本文由 AI 分析生成
建立時間: 2026-03-17 來源: https://x.com/MinLiBuilds/status/2034533228162187444
Summary
A Chinese translation and adaptation of Ole Lehmann’s guide on applying Karpathy’s autoresearch method to Claude skills. The method runs an agent in a continuous loop: generate output with a skill, score against a yes/no checklist, keep changes that improve score, revert changes that hurt it, repeat until convergence or 95% pass rate. The author raised a landing-page copywriting skill from 56% to 92% pass rate across four automated iterations with zero manual intervention.

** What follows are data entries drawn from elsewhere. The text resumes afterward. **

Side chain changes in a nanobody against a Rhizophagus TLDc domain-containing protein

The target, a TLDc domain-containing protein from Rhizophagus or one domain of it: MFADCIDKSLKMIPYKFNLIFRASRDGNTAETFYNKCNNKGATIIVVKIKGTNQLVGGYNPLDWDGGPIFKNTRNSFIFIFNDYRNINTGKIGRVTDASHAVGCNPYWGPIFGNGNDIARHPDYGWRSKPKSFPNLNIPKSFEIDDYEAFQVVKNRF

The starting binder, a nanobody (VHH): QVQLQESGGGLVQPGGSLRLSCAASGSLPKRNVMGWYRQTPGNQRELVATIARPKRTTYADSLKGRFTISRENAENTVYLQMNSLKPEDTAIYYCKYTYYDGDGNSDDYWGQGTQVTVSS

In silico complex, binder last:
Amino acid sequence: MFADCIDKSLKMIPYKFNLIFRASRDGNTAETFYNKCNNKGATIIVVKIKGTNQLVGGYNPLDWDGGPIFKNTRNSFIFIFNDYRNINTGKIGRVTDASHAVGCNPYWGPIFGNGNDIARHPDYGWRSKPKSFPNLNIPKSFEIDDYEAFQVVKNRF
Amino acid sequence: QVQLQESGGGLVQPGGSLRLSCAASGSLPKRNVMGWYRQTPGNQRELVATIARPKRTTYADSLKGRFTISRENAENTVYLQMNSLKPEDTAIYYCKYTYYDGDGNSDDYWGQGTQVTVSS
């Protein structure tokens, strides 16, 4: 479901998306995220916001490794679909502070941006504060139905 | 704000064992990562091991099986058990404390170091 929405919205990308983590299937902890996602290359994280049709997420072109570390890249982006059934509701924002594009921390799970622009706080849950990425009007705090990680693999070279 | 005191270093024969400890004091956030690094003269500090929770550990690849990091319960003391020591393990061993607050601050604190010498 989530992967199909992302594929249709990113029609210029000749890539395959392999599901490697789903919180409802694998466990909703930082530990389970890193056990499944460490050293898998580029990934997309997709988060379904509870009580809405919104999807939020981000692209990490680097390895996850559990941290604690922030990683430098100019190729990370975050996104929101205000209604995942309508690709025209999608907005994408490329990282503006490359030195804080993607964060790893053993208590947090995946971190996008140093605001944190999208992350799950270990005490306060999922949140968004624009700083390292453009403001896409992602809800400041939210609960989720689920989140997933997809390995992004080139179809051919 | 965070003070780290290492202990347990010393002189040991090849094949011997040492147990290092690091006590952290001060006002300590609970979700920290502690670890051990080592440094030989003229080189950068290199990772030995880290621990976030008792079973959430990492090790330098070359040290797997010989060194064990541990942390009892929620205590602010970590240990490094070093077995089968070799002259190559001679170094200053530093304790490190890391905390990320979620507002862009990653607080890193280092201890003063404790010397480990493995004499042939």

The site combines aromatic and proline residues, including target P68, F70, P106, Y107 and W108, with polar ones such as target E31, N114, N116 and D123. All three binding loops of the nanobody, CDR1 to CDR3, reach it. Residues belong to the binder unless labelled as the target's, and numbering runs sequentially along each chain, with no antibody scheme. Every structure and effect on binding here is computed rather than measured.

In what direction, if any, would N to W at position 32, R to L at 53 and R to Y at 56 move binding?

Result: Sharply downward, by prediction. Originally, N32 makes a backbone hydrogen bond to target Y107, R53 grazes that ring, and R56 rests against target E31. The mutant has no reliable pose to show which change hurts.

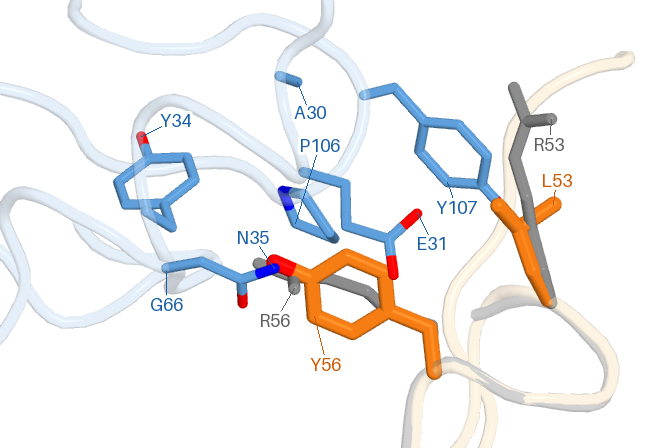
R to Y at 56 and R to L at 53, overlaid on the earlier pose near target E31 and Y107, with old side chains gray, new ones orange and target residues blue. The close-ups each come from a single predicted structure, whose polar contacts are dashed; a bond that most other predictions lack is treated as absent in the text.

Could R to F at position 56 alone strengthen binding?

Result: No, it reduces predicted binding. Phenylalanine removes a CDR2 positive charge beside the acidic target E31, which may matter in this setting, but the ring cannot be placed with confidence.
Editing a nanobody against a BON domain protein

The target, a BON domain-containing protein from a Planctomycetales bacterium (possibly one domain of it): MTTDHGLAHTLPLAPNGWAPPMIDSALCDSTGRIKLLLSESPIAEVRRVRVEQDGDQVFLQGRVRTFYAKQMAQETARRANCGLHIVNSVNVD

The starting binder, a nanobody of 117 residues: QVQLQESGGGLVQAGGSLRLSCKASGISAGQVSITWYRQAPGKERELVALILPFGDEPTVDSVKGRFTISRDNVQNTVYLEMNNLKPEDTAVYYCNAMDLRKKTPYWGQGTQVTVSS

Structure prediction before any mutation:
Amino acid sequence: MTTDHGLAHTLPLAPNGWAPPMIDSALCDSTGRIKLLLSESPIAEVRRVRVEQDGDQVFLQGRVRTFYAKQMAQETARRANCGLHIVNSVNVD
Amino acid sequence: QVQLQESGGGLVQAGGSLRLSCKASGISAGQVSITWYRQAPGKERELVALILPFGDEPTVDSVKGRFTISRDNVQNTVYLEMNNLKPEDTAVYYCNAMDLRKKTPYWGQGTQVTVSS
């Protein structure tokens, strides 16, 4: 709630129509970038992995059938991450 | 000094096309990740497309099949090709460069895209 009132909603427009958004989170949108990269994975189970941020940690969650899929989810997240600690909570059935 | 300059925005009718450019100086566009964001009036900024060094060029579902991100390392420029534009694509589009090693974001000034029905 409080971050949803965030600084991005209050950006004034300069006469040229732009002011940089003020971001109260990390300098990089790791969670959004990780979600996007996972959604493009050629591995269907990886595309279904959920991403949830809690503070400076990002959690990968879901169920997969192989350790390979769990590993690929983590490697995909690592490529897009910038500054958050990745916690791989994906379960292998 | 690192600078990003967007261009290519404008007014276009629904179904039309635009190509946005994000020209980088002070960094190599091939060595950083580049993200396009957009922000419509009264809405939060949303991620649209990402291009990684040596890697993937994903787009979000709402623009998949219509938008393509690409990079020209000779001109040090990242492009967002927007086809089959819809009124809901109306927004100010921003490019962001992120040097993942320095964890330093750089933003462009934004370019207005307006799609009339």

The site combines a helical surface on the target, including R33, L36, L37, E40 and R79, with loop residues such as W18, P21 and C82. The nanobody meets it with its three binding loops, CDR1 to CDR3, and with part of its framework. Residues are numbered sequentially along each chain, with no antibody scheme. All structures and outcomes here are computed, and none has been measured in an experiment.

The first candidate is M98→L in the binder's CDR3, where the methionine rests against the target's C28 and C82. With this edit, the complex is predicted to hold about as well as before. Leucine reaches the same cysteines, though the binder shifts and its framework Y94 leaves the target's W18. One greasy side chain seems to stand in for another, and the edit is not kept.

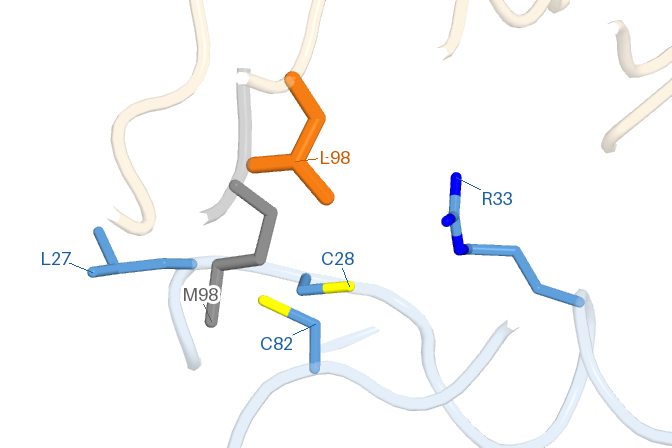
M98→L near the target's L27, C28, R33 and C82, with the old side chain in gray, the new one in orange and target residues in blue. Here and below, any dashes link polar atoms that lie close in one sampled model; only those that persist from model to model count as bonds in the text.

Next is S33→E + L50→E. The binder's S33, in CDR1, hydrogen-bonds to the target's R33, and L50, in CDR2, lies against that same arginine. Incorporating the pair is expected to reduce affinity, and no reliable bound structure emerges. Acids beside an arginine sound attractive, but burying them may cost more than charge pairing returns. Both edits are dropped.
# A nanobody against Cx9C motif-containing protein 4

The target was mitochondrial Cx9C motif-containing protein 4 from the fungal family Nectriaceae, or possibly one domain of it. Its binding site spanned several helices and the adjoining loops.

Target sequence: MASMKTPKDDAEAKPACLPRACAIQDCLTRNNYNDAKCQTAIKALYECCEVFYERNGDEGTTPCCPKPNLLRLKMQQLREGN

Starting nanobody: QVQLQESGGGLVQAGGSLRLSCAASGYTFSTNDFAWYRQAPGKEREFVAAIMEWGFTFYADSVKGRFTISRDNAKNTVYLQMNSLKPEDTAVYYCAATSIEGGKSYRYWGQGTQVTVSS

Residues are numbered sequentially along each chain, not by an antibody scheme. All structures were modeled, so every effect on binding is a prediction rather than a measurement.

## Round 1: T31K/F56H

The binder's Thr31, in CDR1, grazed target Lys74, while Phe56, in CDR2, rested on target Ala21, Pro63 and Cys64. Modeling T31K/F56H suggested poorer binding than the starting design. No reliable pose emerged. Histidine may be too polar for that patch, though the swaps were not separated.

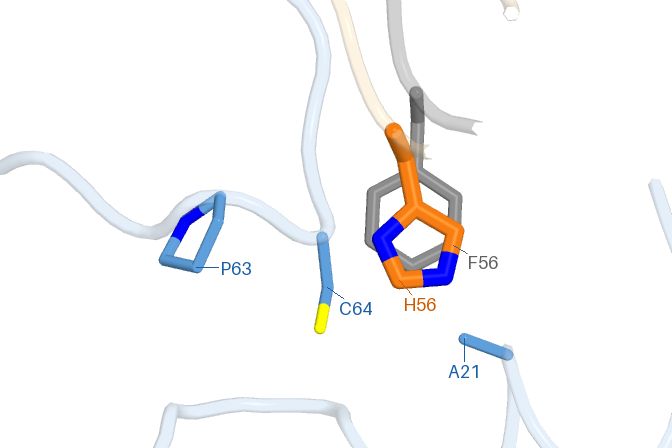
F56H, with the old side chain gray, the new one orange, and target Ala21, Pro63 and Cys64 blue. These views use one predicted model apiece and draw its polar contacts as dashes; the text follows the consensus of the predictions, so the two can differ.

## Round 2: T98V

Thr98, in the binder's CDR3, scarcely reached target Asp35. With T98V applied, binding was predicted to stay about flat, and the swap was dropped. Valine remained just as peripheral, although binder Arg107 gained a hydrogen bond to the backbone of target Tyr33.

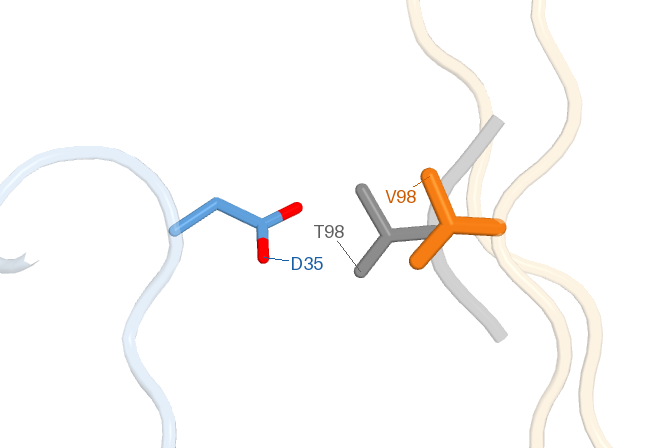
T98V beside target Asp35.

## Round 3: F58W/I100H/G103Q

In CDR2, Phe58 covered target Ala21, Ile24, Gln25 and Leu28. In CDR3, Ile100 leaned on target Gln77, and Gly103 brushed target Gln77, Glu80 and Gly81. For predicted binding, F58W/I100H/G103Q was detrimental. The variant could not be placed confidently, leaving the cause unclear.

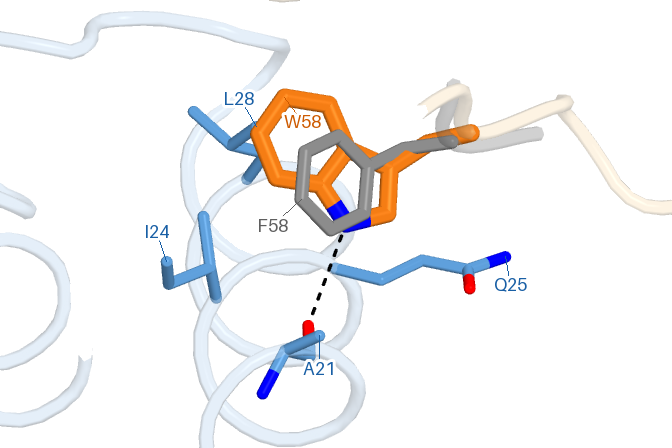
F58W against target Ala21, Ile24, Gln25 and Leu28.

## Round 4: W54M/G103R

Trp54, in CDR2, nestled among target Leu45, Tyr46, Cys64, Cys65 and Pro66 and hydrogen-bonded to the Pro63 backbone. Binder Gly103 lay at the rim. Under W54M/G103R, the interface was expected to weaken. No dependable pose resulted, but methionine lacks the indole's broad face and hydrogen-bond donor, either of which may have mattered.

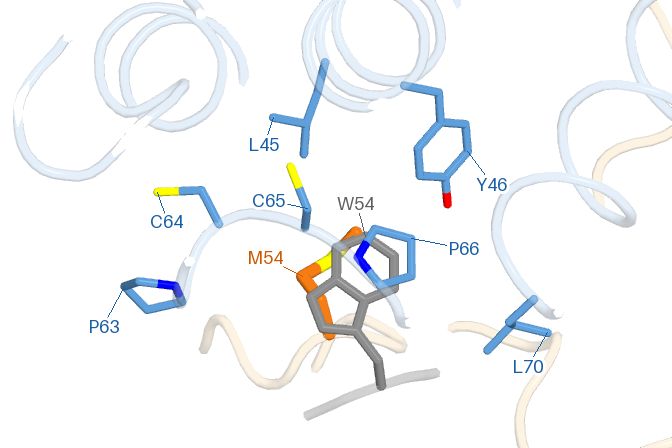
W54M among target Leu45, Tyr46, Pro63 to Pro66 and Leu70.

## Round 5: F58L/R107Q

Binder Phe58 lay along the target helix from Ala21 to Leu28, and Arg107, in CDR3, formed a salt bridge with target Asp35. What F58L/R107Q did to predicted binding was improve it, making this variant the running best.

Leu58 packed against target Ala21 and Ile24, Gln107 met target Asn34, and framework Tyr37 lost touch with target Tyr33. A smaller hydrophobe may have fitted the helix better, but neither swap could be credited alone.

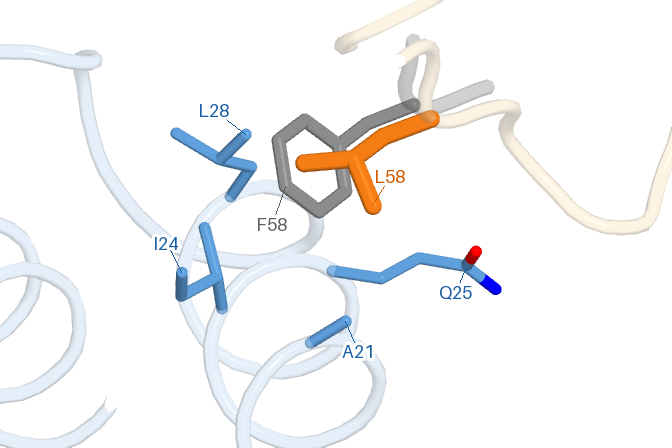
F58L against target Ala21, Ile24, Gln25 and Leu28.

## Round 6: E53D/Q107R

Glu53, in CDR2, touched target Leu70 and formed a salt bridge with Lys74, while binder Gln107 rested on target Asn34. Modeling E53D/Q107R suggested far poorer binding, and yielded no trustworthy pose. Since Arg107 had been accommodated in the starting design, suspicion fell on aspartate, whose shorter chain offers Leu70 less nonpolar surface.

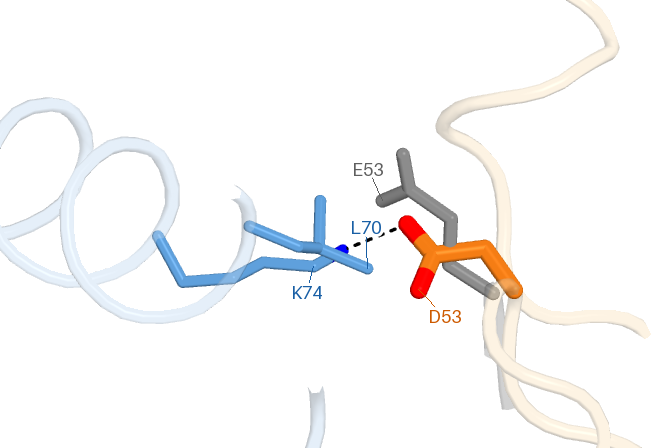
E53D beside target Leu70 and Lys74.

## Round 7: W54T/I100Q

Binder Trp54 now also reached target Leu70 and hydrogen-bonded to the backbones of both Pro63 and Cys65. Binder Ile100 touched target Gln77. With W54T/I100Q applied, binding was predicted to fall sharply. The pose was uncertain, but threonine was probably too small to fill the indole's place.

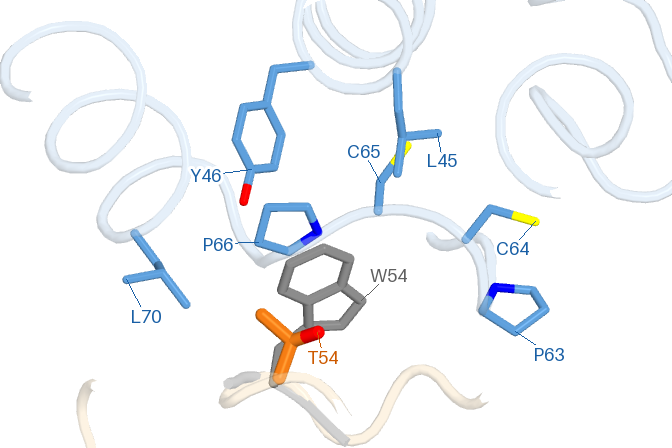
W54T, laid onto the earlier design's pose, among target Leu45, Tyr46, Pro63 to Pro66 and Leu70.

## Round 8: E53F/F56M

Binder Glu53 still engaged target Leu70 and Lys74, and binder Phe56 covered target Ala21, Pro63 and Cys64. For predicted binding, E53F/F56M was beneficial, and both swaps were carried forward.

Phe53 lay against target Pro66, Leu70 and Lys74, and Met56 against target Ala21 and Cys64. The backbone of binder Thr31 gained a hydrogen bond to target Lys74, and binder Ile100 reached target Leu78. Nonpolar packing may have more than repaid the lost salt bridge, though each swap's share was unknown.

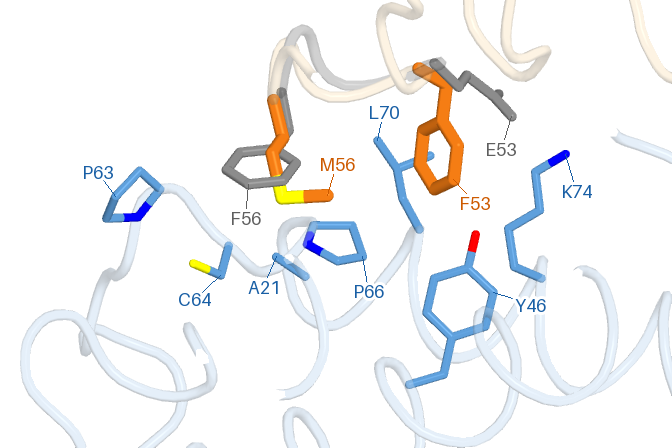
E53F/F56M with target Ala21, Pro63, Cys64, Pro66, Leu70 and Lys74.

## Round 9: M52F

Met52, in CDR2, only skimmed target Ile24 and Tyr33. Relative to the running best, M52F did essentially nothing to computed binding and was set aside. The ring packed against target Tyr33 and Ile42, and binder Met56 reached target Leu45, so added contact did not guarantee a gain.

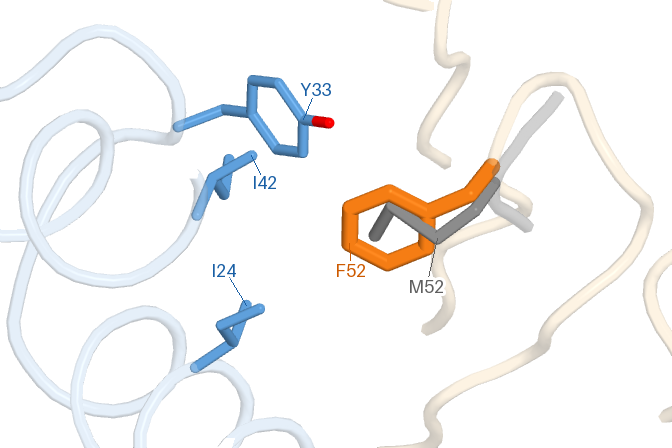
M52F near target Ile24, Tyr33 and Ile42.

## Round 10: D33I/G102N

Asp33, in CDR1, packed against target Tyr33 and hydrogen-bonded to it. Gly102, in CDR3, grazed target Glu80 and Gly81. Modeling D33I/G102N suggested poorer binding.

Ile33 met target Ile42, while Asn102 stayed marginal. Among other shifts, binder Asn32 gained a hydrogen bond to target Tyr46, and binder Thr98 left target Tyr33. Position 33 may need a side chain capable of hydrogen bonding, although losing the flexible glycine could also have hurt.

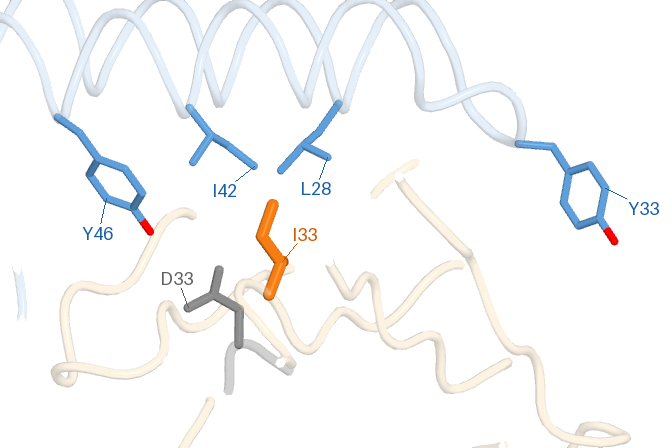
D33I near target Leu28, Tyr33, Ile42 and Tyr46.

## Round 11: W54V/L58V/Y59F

Ole Lehmann 關於將 Karpathy 的 autoresearch 方法應用於 Claude skills 的中文翻譯與改編。該方法讓 agent 在持續循環中運作:用 skill 生成輸出、根據是/否 checklist 打分、保留提高分數的改動、還原降低分數的改動,直到收斂或達到 95% 通過率。作者透過四次自動迭代將落地頁文案 skill 的通過率從 56% 提升至 92%,全程零手動干預。
Key Points
- The autoresearch loop: try one small change → measure → keep if better, revert if not → repeat
- Yes/no checklists are essential — 1-10 scoring drifts; binary questions about concrete properties do not
- 3-6 checklist items is the sweet spot; more than 10 causes the skill to “teach to the test” rather than improve quality
- The changelog is the most valuable artifact — it is the skill’s accumulated “experience” that transfers to the next model version
- Applicable to any measurable artifact: ad copy, cold emails, newsletter openers, system prompts
- The autoresearch skill itself is open-source on GitHub (olelehmann100kMRR/autoresearch-skill)
Insights
The most practically transferable insight: skills degrade silently through “prompt drift” — the model gravitates toward safe, generic outputs over time, and without systematic measurement you cannot detect when or how often this happens. The checklist plus automated loop is the minimal viable quality assurance system for any production Claude skill. This pattern applies directly to vault analysis skills like clip, analyze-vault, and arxiv-digest.
Connections
Raw Excerpt
“我现在有个自己的规则:任何 skill,没跑过 autoresearch 的,我不拿出去用。不是完美主义,是因为我踩过那个坑。我知道那种自信其实只是无知。”